- Location of Manomin County
- Founded: May 23, 1857
- Dissolved: November 2, 1869
- Seat: Manomin

Area
- • Total: 16 sq mi (41 km^{2})

Population
- • Estimate (1860): 136

= Manomin County, Minnesota =

Manomin County was a county in Minnesota that existed separately for 13 years from 1857 to 1869. The land was originally split off from Ramsey County. When it was formed, it was the smallest county in the United States at roughly 16 square miles. It comprised the Fridley Township, named for Minnesota legislator Abram M. Fridley. Abram Fridley was the chairman of the county commissioners during the lifetime of the county. The population in 1860 was 136. It was merged into Anoka County in 1869.
This land area currently makes up the unusual southward extension of Anoka County between Hennepin and Ramsey counties. The former county seat of Manomin is now within the boundaries of the city of Fridley, Minnesota. The Manomin County Park in Fridley, at the confluence of Rice Creek and the Mississippi River remains near the former Manomin town site.
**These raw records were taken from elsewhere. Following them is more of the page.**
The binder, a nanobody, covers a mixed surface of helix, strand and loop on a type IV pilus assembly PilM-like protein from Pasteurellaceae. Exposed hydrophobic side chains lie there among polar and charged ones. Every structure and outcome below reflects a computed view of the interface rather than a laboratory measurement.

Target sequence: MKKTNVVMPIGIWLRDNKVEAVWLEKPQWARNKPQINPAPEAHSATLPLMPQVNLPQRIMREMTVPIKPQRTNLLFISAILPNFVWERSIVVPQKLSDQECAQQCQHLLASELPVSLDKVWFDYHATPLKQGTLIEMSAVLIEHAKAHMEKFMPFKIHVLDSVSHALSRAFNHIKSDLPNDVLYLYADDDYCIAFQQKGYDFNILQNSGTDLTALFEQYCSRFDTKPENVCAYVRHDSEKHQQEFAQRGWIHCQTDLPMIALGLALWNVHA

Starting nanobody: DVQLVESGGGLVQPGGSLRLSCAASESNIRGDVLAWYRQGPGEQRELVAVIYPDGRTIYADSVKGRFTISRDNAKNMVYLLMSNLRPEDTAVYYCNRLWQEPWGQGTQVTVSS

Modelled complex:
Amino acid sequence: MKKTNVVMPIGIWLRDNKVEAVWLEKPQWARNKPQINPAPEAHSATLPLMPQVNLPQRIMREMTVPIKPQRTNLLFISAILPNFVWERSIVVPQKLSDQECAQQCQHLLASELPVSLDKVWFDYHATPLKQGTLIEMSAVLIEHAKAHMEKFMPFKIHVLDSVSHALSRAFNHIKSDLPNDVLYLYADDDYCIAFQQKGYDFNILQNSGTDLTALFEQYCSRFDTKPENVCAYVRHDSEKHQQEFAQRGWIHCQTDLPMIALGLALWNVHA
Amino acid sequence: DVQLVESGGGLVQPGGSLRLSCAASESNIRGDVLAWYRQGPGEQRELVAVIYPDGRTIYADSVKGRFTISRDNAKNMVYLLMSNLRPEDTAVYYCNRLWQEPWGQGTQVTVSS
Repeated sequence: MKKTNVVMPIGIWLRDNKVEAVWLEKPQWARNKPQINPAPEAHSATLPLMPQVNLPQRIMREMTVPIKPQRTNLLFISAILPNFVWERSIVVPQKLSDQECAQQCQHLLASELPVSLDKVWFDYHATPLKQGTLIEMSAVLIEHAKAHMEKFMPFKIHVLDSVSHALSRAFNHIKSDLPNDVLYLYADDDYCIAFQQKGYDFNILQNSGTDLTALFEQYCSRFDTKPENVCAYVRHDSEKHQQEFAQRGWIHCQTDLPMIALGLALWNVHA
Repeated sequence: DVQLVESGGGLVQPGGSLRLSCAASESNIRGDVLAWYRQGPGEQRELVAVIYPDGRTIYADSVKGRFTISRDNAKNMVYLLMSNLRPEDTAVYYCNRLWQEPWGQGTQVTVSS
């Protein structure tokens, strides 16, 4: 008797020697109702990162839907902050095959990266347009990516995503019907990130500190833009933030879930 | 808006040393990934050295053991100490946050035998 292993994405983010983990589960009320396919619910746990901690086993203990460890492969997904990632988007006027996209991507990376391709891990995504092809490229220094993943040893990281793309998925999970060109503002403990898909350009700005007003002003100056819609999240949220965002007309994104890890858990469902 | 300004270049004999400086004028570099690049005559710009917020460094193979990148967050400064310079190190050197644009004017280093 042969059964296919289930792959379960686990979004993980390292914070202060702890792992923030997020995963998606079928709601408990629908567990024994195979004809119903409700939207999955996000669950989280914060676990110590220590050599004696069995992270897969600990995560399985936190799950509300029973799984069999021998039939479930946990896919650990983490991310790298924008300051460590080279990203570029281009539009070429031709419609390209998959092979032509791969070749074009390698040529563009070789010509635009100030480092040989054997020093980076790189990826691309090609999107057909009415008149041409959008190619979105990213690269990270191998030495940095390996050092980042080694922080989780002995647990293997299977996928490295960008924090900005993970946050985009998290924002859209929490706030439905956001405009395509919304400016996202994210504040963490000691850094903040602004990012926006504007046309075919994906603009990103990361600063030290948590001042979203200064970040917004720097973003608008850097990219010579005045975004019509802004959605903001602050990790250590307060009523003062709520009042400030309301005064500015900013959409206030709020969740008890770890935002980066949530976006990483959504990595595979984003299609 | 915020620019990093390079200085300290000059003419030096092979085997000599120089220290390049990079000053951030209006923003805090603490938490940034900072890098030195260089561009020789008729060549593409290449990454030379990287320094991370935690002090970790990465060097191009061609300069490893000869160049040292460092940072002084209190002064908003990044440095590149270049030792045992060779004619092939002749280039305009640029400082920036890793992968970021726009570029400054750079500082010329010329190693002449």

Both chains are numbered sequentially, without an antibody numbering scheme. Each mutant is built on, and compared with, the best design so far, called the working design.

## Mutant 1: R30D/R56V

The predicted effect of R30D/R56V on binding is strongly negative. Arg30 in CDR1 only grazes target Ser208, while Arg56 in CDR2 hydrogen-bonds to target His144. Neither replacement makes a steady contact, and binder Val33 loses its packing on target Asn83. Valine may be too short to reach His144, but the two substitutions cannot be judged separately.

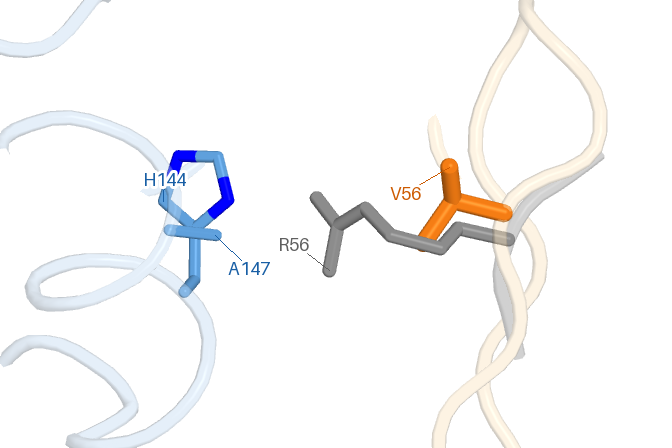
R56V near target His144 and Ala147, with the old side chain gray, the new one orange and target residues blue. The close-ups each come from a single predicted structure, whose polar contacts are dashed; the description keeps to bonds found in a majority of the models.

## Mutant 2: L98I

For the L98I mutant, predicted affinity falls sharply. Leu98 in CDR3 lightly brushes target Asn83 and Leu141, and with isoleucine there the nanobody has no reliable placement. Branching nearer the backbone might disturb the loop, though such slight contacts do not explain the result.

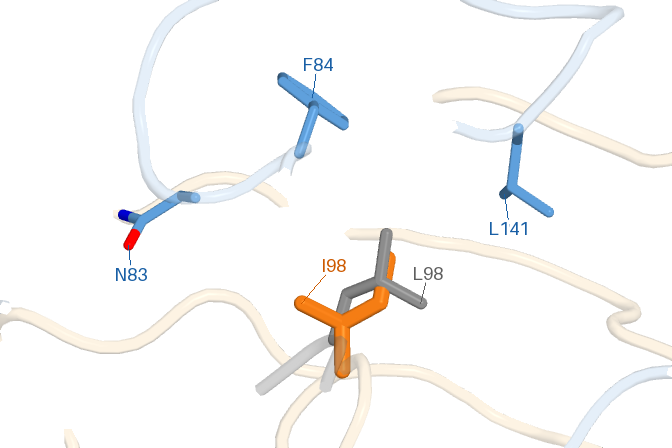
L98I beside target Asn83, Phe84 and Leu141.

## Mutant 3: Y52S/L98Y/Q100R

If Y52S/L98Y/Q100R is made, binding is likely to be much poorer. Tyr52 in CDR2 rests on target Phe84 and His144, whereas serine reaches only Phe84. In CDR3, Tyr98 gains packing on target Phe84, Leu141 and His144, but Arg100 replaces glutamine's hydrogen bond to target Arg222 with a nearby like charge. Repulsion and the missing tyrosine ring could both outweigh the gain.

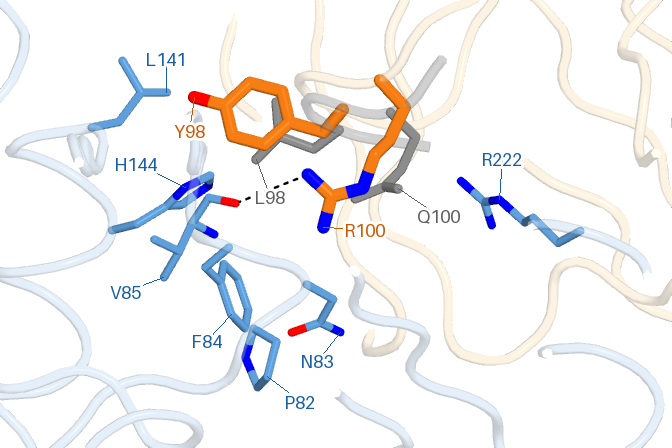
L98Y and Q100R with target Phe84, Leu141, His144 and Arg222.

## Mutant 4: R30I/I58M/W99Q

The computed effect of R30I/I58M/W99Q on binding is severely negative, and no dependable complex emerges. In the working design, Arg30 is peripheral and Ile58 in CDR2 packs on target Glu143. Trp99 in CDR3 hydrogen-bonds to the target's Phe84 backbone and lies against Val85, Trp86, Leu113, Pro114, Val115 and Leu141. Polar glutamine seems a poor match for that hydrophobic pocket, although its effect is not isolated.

Manomin is a variant spelling of manoomin, the Ojibwe word for wild rice, a staple of their diet. A current Minnesota county, Mahnomen, created in 1906, is similarly named.

==History==
Manomin county was created when the Fridley township sections were split from Ramsey County, on May 23, 1857. The county seat was Manomin (present-day Fridley). Another former county, Buchanan County, was created in Minnesota on the same day. Manomin County was disbanded in 1858 and administratively attached to St. Louis County, Minnesota. In 1860, it was attached to Anoka County. At the time, the area's population was 136. In 1863, it was attached to Hennepin County. An amendment to Article 11 of the state constitution, to bring Manomin County into Anoka county passed in the November 2, 1869, election with 88.9 percent support.
Henry C. Fridley, son of territorial legislator Abram M. Fridley, would later describe the situation in a letter dated April 18, 1899.
- "...Of course, a county of so small an area and sparsely populated was unable to maintain an organization without embarrassment and liability of being subject to exorbitant taxation, should its political management fall into incompetent hands. It was 'an elephant on our hands,' difficult to get rid of, because of the constitutional provision against reducing counties below four hundred square miles, hence the constitutional amendment was submitted and adopted as the only way out of the dilemma."

==Geography==
Within the boundaries of what was Manomin county are today the cities of Fridley, Columbia Heights, Hilltop, part of Spring Lake Park, and a small part of Coon Rapids. It was technically described,

- "The county of Manomin is established and bounded as Beginning in the middle of the channel of the Mississippi river at its with the line between townships twenty nine and thirty north of twenty four west from the fourth meridian thence east on said town line to the south east corner of town thirty of range twenty four thence on the east line of said town to the north east corner thereof thence on the north line of said town to the centre of the channel of the river thence down the middle of said channel to the place of beginning ."

The county consisted of 18 sections, of which six were bounded by the Mississippi river, and measured less than the 640 acres of a full section.